In other words, even if the laws of this universe are turing-computable (Zuse, Fredkin/Wolfram, and Deutsch in an expanded CT Thesis sense) that doesn’t provide the foundation for a firm conclusion, because not all possibilities are excluded with this amount of information. Computability is an algorithmic thus cause and effect structure. This doesn’t answer the question of whether the origin of the universe is likewise computable. Most current theories introduce faster than light source moments and computability/law of cause and effect, have a speed of light limitation. A similar difficulty arises in the effort to reconcile Relativity and Quantum Theory->to make it universal, called the Problem of Gravity which is really a problem about defining and integrating time.

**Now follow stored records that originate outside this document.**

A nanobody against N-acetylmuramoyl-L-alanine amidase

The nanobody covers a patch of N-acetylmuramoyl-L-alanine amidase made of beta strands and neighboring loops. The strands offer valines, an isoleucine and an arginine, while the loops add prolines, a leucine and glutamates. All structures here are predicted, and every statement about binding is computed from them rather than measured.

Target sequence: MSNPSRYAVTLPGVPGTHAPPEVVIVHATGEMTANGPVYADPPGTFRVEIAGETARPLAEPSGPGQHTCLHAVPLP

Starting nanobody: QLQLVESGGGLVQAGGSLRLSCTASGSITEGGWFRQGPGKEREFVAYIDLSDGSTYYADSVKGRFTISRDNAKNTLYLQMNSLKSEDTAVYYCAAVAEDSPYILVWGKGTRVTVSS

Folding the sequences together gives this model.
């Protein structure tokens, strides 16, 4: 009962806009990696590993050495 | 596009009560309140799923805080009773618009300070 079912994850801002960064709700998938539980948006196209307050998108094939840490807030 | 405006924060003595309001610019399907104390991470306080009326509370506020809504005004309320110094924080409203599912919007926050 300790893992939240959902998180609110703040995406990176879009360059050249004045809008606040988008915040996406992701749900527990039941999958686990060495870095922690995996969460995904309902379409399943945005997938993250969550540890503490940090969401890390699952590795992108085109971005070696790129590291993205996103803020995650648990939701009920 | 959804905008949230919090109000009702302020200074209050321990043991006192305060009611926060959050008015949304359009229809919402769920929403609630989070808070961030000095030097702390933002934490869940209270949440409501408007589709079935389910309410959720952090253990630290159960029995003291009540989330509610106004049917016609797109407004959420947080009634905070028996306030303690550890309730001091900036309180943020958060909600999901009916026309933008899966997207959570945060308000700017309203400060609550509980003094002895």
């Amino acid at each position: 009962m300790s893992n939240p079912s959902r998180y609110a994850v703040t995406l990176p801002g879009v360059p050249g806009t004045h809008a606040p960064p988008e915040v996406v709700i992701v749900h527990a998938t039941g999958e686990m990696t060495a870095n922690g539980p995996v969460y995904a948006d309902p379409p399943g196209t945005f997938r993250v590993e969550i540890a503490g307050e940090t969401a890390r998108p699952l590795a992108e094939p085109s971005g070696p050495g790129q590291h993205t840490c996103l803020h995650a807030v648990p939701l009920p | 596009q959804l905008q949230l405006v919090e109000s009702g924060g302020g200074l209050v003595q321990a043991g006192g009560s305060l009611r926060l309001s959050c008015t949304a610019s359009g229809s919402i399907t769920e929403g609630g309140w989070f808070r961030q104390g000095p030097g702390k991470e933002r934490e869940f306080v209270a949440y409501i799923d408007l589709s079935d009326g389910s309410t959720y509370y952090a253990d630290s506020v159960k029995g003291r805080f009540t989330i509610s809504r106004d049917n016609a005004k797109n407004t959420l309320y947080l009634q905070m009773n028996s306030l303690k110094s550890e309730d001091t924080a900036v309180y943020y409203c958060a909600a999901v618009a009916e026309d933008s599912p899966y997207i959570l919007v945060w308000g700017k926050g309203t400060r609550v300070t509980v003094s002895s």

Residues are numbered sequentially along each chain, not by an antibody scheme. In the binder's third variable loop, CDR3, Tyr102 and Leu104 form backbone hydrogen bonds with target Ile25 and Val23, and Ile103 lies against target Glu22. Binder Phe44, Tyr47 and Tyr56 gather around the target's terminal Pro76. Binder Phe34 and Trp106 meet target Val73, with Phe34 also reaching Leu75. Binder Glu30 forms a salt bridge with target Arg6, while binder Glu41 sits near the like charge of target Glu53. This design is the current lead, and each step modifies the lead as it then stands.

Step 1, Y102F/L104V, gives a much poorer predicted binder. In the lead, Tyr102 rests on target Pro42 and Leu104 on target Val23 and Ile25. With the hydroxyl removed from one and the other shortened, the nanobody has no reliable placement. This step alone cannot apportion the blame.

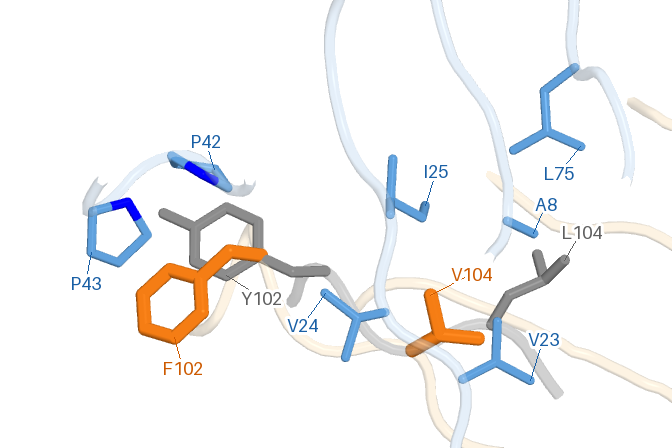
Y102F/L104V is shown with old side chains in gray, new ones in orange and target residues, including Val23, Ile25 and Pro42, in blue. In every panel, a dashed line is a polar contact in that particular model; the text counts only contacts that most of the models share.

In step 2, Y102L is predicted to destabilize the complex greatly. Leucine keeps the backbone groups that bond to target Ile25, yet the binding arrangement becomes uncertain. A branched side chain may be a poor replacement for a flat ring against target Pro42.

Cause and Effect unfolds over time. The question is called The Problem of First Cause. What was the cause which first spawned this universe in which have evolved. Causes have effects. What was the effect which generated the beginning of the universe? There is a paradox if you define the first cause as identical to the first effect because the progression through time is eliminated which is the hallmark of a relativistic theory of the universe. Religions get around this by positing a God, one without beginning and without end = eternal. If God is identified as the same as the physical universe then he comes to an end assuming the universe has a finite span. The problem is that we are in the forest and can’t see the extent of the forest to come to a good answer based on observed evidence. We are not in the same category. So that is the leap of logic, ‘Life having been proven to be Turing-complete’ leads to an over-generalization because one has to assume that this description is exactly analogous to an evidence based conclusion that human sentience is a causal product of a physical universe evolving according to fixed physical universal laws which are identical to their origin.
I favor this view, but that doesn’t mean it isn’t circular which is the heart of Chad2′s criticism. It’s yet another grasp for a firm foundation to answer the core question(s) of Who Am I and What Is My purpose. The tacit assumption contained in Eli’s quoted statement is inspired by the same need to invent Karma and Reincarnation to try to show that life is actually fair and that we can make sense of it. One doesn’t need to be a theist to deny “The leap is that the Church–Turing thesis applies to human (“sentient”) cognition. Many theists deny this.” one just needs to be a critical thinker not ready to adopt a ready plausible answer based on using human reasoning as a great tool to explore consciousness conundrums.
Read Gödel, Escher, Bach. And google “Turing Machine”.